AVAILABLE DATA START

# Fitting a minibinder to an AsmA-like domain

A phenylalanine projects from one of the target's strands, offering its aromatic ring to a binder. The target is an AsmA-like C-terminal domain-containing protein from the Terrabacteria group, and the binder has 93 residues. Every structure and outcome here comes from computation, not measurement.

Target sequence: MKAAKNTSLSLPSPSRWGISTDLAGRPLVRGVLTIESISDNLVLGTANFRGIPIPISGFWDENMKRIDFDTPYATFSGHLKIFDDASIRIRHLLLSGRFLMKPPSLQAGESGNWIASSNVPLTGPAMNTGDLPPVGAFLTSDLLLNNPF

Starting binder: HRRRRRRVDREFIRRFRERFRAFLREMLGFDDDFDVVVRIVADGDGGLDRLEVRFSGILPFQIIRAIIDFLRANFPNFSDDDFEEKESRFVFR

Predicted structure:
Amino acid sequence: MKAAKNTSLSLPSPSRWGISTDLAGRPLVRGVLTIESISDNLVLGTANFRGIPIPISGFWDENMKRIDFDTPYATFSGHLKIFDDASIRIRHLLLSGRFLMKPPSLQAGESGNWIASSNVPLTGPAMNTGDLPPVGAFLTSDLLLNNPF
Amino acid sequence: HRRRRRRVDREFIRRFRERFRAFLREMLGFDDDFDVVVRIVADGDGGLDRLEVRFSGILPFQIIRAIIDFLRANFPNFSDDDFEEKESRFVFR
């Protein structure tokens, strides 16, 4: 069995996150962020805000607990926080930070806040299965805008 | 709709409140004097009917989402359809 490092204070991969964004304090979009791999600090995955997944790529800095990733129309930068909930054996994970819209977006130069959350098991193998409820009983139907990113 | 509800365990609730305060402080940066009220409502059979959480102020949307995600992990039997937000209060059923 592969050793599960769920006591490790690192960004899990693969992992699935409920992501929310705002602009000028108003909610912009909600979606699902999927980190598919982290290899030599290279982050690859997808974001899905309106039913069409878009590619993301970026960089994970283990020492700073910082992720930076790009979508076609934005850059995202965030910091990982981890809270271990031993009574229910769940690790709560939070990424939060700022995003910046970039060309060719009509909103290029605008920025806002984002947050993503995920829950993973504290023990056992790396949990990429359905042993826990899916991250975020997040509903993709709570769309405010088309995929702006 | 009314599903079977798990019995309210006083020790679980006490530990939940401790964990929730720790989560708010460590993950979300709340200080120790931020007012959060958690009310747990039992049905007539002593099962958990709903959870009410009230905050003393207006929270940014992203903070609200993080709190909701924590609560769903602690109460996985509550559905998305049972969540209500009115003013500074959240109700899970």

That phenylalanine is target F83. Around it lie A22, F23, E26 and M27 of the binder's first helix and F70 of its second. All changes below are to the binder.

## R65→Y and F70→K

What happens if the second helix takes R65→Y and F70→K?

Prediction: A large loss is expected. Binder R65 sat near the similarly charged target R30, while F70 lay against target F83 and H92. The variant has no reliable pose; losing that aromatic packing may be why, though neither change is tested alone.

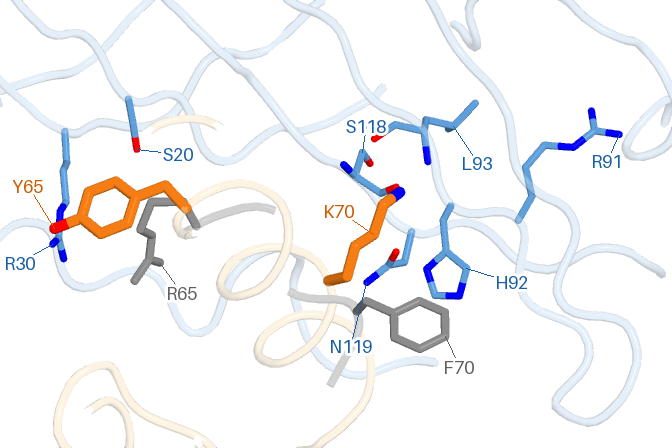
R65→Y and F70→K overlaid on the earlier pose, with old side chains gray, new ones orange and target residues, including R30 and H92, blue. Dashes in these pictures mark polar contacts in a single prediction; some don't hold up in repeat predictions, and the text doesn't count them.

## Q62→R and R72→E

AVAILABLE DATA END

_WHAT THE EXERCISE ASKS_. For every entry, return its exact wording and leave out any image.

_ANSWER SPACE_.
# Fitting a minibinder to an AsmA-like domain

A phenylalanine projects from one of the target's strands, offering its aromatic ring to a binder. The target is an AsmA-like C-terminal domain-containing protein from the Terrabacteria group, and the binder has 93 residues. Every structure and outcome here comes from computation, not measurement.

Target sequence: MKAAKNTSLSLPSPSRWGISTDLAGRPLVRGVLTIESISDNLVLGTANFRGIPIPISGFWDENMKRIDFDTPYATFSGHLKIFDDASIRIRHLLLSGRFLMKPPSLQAGESGNWIASSNVPLTGPAMNTGDLPPVGAFLTSDLLLNNPF

Starting binder: HRRRRRRVDREFIRRFRERFRAFLREMLGFDDDFDVVVRIVADGDGGLDRLEVRFSGILPFQIIRAIIDFLRANFPNFSDDDFEEKESRFVFR

Predicted structure:
Amino acid sequence: MKAAKNTSLSLPSPSRWGISTDLAGRPLVRGVLTIESISDNLVLGTANFRGIPIPISGFWDENMKRIDFDTPYATFSGHLKIFDDASIRIRHLLLSGRFLMKPPSLQAGESGNWIASSNVPLTGPAMNTGDLPPVGAFLTSDLLLNNPF
Amino acid sequence: HRRRRRRVDREFIRRFRERFRAFLREMLGFDDDFDVVVRIVADGDGGLDRLEVRFSGILPFQIIRAIIDFLRANFPNFSDDDFEEKESRFVFR
């Protein structure tokens, strides 16, 4: 069995996150962020805000607990926080930070806040299965805008 | 709709409140004097009917989402359809 490092204070991969964004304090979009791999600090995955997944790529800095990733129309930068909930054996994970819209977006130069959350098991193998409820009983139907990113 | 509800365990609730305060402080940066009220409502059979959480102020949307995600992990039997937000209060059923 592969050793599960769920006591490790690192960004899990693969992992699935409920992501929310705002602009000028108003909610912009909600979606699902999927980190598919982290290899030599290279982050690859997808974001899905309106039913069409878009590619993301970026960089994970283990020492700073910082992720930076790009979508076609934005850059995202965030910091990982981890809270271990031993009574229910769940690790709560939070990424939060700022995003910046970039060309060719009509909103290029605008920025806002984002947050993503995920829950993973504290023990056992790396949990990429359905042993826990899916991250975020997040509903993709709570769309405010088309995929702006 | 009314599903079977798990019995309210006083020790679980006490530990939940401790964990929730720790989560708010460590993950979300709340200080120790931020007012959060958690009310747990039992049905007539002593099962958990709903959870009410009230905050003393207006929270940014992203903070609200993080709190909701924590609560769903602690109460996985509550559905998305049972969540209500009115003013500074959240109700899970």

That phenylalanine is target F83. Around it lie A22, F23, E26 and M27 of the binder's first helix and F70 of its second. All changes below are to the binder.

## R65→Y and F70→K

What happens if the second helix takes R65→Y and F70→K?

Prediction: A large loss is expected. Binder R65 sat near the similarly charged target R30, while F70 lay against target F83 and H92. The variant has no reliable pose; losing that aromatic packing may be why, though neither change is tested alone.

R65→Y and F70→K overlaid on the earlier pose, with old side chains gray, new ones orange and target residues, including R30 and H92, blue. Dashes in these pictures mark polar contacts in a single prediction; some don't hold up in repeat predictions, and the text doesn't count them.

## Q62→R and R72→E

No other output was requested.